- [Work instructions]: Search the records for the word "bacterial". Copy every line where it appears.

- [Source records]:
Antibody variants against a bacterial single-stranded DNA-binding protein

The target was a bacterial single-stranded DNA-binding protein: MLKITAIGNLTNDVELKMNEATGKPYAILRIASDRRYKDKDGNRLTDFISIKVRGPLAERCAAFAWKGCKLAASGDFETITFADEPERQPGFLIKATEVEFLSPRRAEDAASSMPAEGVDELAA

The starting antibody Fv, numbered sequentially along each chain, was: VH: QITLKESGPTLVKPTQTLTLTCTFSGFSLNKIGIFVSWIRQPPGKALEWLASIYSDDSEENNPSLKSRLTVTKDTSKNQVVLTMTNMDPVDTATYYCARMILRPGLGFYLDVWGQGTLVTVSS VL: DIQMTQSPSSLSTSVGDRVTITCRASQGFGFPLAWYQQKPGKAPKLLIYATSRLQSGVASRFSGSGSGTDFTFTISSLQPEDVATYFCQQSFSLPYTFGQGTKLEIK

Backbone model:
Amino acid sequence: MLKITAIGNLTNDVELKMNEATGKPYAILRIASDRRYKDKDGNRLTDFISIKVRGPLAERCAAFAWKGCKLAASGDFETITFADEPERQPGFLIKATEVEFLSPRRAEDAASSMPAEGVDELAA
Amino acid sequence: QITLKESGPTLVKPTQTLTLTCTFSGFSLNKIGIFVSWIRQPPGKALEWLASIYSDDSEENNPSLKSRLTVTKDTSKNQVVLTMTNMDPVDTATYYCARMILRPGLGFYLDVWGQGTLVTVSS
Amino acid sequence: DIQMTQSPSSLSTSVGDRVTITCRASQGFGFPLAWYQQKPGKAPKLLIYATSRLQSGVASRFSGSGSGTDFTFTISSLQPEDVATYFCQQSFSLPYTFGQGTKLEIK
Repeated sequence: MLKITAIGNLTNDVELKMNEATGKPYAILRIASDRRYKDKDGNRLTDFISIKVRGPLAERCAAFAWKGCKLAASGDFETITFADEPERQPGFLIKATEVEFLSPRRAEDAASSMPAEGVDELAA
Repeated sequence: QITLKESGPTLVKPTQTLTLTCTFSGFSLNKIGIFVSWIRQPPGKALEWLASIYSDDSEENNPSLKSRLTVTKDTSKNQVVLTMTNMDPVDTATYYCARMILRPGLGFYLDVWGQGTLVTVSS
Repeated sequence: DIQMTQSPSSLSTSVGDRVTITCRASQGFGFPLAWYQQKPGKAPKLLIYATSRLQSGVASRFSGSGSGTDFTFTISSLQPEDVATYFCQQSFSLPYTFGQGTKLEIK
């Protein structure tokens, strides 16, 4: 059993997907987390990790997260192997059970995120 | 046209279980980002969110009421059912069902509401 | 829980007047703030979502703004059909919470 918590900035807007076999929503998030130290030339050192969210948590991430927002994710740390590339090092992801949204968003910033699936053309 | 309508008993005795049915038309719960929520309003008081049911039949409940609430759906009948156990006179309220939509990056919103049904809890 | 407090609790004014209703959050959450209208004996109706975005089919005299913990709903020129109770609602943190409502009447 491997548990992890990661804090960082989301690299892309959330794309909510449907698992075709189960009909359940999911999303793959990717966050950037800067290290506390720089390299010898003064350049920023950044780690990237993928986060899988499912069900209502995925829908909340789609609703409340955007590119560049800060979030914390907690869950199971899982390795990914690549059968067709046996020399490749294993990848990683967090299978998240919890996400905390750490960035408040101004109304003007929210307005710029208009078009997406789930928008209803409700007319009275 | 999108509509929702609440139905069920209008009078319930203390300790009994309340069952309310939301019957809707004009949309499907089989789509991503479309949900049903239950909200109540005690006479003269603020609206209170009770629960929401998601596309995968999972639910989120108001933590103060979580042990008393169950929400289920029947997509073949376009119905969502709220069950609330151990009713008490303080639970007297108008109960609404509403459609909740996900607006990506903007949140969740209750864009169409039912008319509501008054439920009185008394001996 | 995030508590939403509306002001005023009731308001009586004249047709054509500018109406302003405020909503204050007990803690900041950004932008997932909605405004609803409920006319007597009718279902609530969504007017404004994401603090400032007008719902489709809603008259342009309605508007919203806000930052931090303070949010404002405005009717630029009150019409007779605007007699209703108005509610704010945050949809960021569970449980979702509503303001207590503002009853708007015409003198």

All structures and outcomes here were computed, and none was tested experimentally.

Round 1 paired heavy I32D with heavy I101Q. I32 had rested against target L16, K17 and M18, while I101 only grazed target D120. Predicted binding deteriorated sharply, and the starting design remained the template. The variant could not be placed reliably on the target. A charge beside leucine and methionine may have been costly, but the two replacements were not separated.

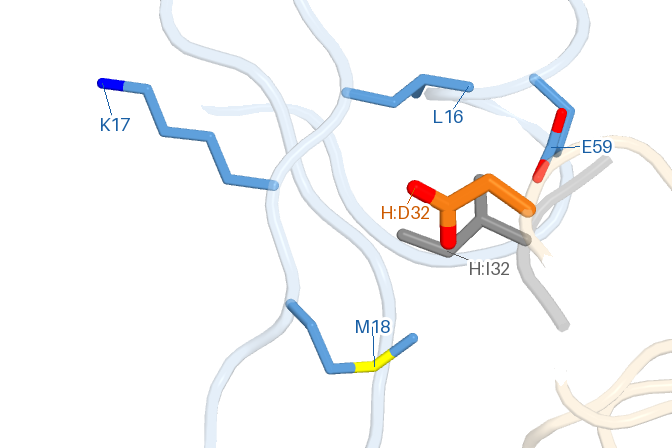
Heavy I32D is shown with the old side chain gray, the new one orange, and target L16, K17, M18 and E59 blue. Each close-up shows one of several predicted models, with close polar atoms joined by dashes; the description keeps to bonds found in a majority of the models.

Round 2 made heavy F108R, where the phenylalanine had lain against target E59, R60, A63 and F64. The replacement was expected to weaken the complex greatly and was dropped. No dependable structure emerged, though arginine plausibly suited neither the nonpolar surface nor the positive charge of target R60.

- [Task output]:
Antibody variants against a bacterial single-stranded DNA-binding protein
The target was a bacterial single-stranded DNA-binding protein: MLKITAIGNLTNDVELKMNEATGKPYAILRIASDRRYKDKDGNRLTDFISIKVRGPLAERCAAFAWKGCKLAASGDFETITFADEPERQPGFLIKATEVEFLSPRRAEDAASSMPAEGVDELAA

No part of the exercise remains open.